Segment Open

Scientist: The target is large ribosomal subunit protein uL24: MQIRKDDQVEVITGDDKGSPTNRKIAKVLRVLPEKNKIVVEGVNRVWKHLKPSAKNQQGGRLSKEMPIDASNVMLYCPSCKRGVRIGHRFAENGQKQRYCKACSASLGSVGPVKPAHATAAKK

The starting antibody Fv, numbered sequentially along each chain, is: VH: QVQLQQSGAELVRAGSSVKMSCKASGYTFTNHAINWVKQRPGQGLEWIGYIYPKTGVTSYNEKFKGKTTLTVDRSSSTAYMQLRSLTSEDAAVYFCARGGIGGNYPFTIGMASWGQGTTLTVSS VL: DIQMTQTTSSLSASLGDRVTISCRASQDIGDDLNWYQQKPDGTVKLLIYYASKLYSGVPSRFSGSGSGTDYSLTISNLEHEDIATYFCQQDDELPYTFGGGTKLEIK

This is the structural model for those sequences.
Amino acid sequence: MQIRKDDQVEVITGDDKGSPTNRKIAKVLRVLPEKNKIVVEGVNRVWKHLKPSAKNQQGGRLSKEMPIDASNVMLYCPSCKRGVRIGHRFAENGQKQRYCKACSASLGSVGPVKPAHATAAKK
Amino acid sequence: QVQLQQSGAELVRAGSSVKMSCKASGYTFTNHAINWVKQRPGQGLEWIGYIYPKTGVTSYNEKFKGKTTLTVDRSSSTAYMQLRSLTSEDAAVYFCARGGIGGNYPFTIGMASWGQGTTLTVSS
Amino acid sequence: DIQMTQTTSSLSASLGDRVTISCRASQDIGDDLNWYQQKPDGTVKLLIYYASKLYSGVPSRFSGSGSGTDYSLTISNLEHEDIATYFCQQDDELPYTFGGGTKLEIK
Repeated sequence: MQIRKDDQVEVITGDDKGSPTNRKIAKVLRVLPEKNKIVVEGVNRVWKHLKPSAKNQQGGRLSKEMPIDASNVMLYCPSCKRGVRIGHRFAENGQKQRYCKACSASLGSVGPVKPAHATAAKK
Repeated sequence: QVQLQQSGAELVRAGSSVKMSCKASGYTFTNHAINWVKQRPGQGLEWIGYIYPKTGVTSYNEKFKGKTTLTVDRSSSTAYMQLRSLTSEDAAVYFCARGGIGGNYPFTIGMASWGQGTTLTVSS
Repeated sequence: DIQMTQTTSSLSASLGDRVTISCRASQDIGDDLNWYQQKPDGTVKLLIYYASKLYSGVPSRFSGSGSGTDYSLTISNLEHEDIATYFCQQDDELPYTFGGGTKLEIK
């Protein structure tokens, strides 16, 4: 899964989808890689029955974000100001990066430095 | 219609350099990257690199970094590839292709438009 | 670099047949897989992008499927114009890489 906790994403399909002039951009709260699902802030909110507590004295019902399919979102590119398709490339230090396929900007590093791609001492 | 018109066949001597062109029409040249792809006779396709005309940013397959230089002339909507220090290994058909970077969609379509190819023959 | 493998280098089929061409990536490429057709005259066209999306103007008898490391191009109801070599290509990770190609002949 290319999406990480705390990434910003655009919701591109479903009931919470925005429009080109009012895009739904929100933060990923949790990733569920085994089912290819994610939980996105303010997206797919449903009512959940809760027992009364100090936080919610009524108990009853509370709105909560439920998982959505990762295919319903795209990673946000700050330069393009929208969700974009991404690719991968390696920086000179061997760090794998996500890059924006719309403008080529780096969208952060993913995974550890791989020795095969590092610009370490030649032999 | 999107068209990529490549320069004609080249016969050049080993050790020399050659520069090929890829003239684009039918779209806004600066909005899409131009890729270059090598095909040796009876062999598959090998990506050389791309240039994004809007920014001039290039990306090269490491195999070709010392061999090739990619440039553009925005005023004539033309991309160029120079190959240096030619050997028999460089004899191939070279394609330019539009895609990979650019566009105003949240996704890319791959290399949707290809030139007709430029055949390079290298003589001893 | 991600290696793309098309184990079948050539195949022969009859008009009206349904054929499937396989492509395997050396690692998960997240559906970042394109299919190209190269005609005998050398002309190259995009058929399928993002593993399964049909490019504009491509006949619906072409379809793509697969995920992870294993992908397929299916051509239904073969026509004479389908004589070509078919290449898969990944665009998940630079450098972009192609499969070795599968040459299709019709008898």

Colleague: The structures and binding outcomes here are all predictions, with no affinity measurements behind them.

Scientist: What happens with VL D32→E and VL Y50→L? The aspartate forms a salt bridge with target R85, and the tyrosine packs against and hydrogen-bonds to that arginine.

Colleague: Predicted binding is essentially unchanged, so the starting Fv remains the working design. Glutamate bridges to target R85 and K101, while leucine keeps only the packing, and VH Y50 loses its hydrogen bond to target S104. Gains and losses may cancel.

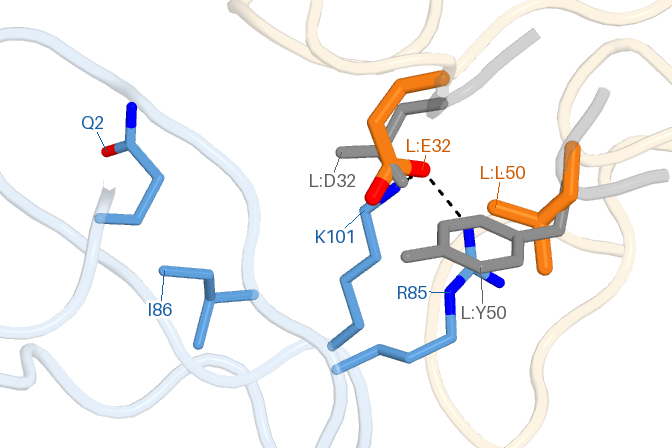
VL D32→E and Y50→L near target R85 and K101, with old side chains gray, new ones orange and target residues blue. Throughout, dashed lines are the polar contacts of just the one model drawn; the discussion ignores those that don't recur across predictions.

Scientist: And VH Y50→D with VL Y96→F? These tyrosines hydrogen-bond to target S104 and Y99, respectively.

Segment Closed

* _What to work on_
Repeat every line of the data exactly, but do not include pictures.

* _Solution below_
Scientist: The target is large ribosomal subunit protein uL24: MQIRKDDQVEVITGDDKGSPTNRKIAKVLRVLPEKNKIVVEGVNRVWKHLKPSAKNQQGGRLSKEMPIDASNVMLYCPSCKRGVRIGHRFAENGQKQRYCKACSASLGSVGPVKPAHATAAKK

The starting antibody Fv, numbered sequentially along each chain, is: VH: QVQLQQSGAELVRAGSSVKMSCKASGYTFTNHAINWVKQRPGQGLEWIGYIYPKTGVTSYNEKFKGKTTLTVDRSSSTAYMQLRSLTSEDAAVYFCARGGIGGNYPFTIGMASWGQGTTLTVSS VL: DIQMTQTTSSLSASLGDRVTISCRASQDIGDDLNWYQQKPDGTVKLLIYYASKLYSGVPSRFSGSGSGTDYSLTISNLEHEDIATYFCQQDDELPYTFGGGTKLEIK

This is the structural model for those sequences.
Amino acid sequence: MQIRKDDQVEVITGDDKGSPTNRKIAKVLRVLPEKNKIVVEGVNRVWKHLKPSAKNQQGGRLSKEMPIDASNVMLYCPSCKRGVRIGHRFAENGQKQRYCKACSASLGSVGPVKPAHATAAKK
Amino acid sequence: QVQLQQSGAELVRAGSSVKMSCKASGYTFTNHAINWVKQRPGQGLEWIGYIYPKTGVTSYNEKFKGKTTLTVDRSSSTAYMQLRSLTSEDAAVYFCARGGIGGNYPFTIGMASWGQGTTLTVSS
Amino acid sequence: DIQMTQTTSSLSASLGDRVTISCRASQDIGDDLNWYQQKPDGTVKLLIYYASKLYSGVPSRFSGSGSGTDYSLTISNLEHEDIATYFCQQDDELPYTFGGGTKLEIK
Repeated sequence: MQIRKDDQVEVITGDDKGSPTNRKIAKVLRVLPEKNKIVVEGVNRVWKHLKPSAKNQQGGRLSKEMPIDASNVMLYCPSCKRGVRIGHRFAENGQKQRYCKACSASLGSVGPVKPAHATAAKK
Repeated sequence: QVQLQQSGAELVRAGSSVKMSCKASGYTFTNHAINWVKQRPGQGLEWIGYIYPKTGVTSYNEKFKGKTTLTVDRSSSTAYMQLRSLTSEDAAVYFCARGGIGGNYPFTIGMASWGQGTTLTVSS
Repeated sequence: DIQMTQTTSSLSASLGDRVTISCRASQDIGDDLNWYQQKPDGTVKLLIYYASKLYSGVPSRFSGSGSGTDYSLTISNLEHEDIATYFCQQDDELPYTFGGGTKLEIK
């Protein structure tokens, strides 16, 4: 899964989808890689029955974000100001990066430095 | 219609350099990257690199970094590839292709438009 | 670099047949897989992008499927114009890489 906790994403399909002039951009709260699902802030909110507590004295019902399919979102590119398709490339230090396929900007590093791609001492 | 018109066949001597062109029409040249792809006779396709005309940013397959230089002339909507220090290994058909970077969609379509190819023959 | 493998280098089929061409990536490429057709005259066209999306103007008898490391191009109801070599290509990770190609002949 290319999406990480705390990434910003655009919701591109479903009931919470925005429009080109009012895009739904929100933060990923949790990733569920085994089912290819994610939980996105303010997206797919449903009512959940809760027992009364100090936080919610009524108990009853509370709105909560439920998982959505990762295919319903795209990673946000700050330069393009929208969700974009991404690719991968390696920086000179061997760090794998996500890059924006719309403008080529780096969208952060993913995974550890791989020795095969590092610009370490030649032999 | 999107068209990529490549320069004609080249016969050049080993050790020399050659520069090929890829003239684009039918779209806004600066909005899409131009890729270059090598095909040796009876062999598959090998990506050389791309240039994004809007920014001039290039990306090269490491195999070709010392061999090739990619440039553009925005005023004539033309991309160029120079190959240096030619050997028999460089004899191939070279394609330019539009895609990979650019566009105003949240996704890319791959290399949707290809030139007709430029055949390079290298003589001893 | 991600290696793309098309184990079948050539195949022969009859008009009206349904054929499937396989492509395997050396690692998960997240559906970042394109299919190209190269005609005998050398002309190259995009058929399928993002593993399964049909490019504009491509006949619906072409379809793509697969995920992870294993992908397929299916051509239904073969026509004479389908004589070509078919290449898969990944665009998940630079450098972009192609499969070795599968040459299709019709008898």

Colleague: The structures and binding outcomes here are all predictions, with no affinity measurements behind them.

Scientist: What happens with VL D32→E and VL Y50→L? The aspartate forms a salt bridge with target R85, and the tyrosine packs against and hydrogen-bonds to that arginine.

Colleague: Predicted binding is essentially unchanged, so the starting Fv remains the working design. Glutamate bridges to target R85 and K101, while leucine keeps only the packing, and VH Y50 loses its hydrogen bond to target S104. Gains and losses may cancel.

VL D32→E and Y50→L near target R85 and K101, with old side chains gray, new ones orange and target residues blue. Throughout, dashed lines are the polar contacts of just the one model drawn; the discussion ignores those that don't recur across predictions.

Scientist: And VH Y50→D with VL Y96→F? These tyrosines hydrogen-bond to target S104 and Y99, respectively.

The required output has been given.